Is it possible to effectively obtain the norm of a sparse vector in python?
I tried the following:
from scipy import sparse
from numpy.linalg import norm
vector1 = sparse.csr_matrix([ 0 for i in xrange(4000000) ], dtype = float64)
#just to test I set a few points to a value higher than 0
vector1[ (0, 10) ] = 5
vector1[ (0, 1500) ] = 80
vector1[ (0, 2000000) ] = 6
n = norm(t1)
but then I get the error:
ValueError: dimension mismatch
The norm function only works with arrays so probably that's why the csr_matrix is not working, but then I didn't find another way of computing the norm effectively. One possible solution would be to compute:
norm(asarray(vector1.todense()))
but then it kills the purpose of using sparse vectors at first. And as the last approach I could iterate through each element of the vector and compute manually the norm, but since efficiency is really important I was searching for something faster and easier to implement.

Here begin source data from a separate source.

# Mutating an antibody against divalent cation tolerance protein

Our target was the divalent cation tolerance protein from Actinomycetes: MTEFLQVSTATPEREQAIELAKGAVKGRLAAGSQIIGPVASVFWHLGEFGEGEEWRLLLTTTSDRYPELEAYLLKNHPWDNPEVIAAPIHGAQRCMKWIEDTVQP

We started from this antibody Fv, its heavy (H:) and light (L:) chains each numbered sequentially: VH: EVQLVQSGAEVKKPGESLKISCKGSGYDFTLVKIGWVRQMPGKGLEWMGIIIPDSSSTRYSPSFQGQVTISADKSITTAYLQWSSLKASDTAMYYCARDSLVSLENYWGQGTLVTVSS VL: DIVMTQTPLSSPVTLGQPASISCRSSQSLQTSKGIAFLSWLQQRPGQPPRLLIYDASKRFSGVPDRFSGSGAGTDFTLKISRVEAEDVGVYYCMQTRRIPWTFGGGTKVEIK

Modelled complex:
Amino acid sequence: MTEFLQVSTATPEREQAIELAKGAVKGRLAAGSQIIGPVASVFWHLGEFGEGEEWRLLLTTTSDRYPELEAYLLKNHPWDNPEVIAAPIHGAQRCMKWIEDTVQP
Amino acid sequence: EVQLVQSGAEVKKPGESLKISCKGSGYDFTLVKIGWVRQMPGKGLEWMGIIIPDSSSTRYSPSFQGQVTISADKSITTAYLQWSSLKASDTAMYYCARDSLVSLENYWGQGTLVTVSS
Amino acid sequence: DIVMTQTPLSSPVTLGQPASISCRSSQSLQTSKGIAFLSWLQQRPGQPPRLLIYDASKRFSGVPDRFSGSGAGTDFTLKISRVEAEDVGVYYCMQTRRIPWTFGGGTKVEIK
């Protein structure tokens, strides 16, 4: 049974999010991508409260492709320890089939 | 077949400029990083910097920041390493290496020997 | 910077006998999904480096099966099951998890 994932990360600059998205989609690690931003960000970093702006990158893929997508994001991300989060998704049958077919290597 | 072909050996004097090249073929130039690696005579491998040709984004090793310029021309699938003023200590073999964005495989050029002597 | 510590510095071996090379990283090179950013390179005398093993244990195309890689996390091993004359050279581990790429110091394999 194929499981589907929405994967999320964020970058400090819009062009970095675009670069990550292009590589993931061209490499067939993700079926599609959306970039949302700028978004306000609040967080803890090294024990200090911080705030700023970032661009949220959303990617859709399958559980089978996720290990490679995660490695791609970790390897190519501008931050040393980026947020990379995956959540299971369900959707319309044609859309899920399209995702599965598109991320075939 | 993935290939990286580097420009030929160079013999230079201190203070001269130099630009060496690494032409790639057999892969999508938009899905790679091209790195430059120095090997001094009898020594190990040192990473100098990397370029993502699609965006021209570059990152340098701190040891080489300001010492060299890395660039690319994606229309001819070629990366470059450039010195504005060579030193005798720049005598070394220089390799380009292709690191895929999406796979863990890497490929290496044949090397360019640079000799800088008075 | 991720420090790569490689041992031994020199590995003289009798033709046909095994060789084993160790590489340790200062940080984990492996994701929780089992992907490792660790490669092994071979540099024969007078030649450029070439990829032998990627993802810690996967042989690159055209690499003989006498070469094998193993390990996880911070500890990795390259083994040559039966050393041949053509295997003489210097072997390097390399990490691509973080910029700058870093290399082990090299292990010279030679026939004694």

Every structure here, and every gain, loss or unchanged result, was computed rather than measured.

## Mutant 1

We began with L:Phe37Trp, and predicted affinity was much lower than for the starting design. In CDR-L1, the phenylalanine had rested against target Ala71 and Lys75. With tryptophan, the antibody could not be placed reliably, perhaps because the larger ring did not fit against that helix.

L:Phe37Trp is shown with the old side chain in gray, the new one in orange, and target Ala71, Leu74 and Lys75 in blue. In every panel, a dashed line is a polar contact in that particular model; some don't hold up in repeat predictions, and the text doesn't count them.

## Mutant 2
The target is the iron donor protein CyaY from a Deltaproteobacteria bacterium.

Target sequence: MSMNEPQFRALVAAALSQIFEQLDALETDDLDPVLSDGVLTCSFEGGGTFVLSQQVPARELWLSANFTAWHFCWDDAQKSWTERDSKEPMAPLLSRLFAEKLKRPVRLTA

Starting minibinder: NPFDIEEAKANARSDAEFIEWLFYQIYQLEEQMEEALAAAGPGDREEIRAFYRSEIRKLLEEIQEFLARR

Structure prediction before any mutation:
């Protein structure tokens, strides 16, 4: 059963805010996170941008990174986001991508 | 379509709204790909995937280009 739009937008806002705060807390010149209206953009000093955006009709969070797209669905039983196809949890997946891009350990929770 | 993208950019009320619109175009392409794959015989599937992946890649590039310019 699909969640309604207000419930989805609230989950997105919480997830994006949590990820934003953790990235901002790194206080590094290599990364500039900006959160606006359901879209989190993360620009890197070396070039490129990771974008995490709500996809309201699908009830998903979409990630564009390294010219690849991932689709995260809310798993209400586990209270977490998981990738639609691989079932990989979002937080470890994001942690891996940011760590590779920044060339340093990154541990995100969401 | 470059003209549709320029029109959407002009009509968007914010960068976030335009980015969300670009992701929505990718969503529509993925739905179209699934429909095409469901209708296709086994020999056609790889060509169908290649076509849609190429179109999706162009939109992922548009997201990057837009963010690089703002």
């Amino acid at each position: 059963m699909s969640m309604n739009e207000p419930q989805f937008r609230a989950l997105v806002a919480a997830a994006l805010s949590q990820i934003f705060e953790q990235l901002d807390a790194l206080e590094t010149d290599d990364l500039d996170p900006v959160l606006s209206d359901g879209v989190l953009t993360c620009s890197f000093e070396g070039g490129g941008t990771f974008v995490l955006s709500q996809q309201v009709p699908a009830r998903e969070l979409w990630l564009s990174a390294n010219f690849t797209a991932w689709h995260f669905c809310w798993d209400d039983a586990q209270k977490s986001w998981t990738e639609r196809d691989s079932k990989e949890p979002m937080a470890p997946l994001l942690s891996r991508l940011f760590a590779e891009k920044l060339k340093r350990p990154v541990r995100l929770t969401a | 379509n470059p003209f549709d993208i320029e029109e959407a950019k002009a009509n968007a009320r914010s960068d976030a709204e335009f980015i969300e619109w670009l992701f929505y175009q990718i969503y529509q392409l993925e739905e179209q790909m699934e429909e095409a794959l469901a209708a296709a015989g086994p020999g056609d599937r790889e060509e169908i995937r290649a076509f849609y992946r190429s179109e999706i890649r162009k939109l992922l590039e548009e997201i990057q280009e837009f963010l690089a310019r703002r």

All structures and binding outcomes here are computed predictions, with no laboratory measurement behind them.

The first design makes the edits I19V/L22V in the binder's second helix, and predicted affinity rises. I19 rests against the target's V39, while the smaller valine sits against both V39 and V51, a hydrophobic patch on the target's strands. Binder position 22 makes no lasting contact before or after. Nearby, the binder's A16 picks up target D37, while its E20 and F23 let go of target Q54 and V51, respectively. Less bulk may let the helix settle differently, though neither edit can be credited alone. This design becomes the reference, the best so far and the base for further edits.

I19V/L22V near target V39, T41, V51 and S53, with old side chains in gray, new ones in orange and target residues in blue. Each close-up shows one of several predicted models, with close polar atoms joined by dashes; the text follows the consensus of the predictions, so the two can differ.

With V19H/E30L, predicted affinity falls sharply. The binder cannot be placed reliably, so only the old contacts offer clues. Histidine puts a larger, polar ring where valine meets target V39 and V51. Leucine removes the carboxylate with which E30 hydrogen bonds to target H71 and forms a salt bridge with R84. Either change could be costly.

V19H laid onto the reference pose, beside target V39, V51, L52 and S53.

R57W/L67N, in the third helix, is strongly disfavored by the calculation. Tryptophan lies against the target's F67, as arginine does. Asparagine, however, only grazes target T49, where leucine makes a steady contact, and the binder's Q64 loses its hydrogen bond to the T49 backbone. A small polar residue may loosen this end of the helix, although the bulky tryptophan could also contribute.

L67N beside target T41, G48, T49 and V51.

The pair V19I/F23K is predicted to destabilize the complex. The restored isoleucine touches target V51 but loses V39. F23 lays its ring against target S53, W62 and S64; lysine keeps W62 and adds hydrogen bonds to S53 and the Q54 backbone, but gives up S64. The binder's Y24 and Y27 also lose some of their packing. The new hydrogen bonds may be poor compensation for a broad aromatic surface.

Thanks in advance for any help!
EDIT: I tried everything that was suggested and the best solution is:
(vector1.data ** 2).sum()
from Dougal. But the Cython solution is also very good and works better as the vector grows in number of elements different of zero. Thanks everyone for the help!
vector1.data
directly. You can also use things like vector1.multiply(vector1)
plus .sum
or vector1.dot(vector1.T)
but as Dougal pointed out, that can be much slower for this simple case.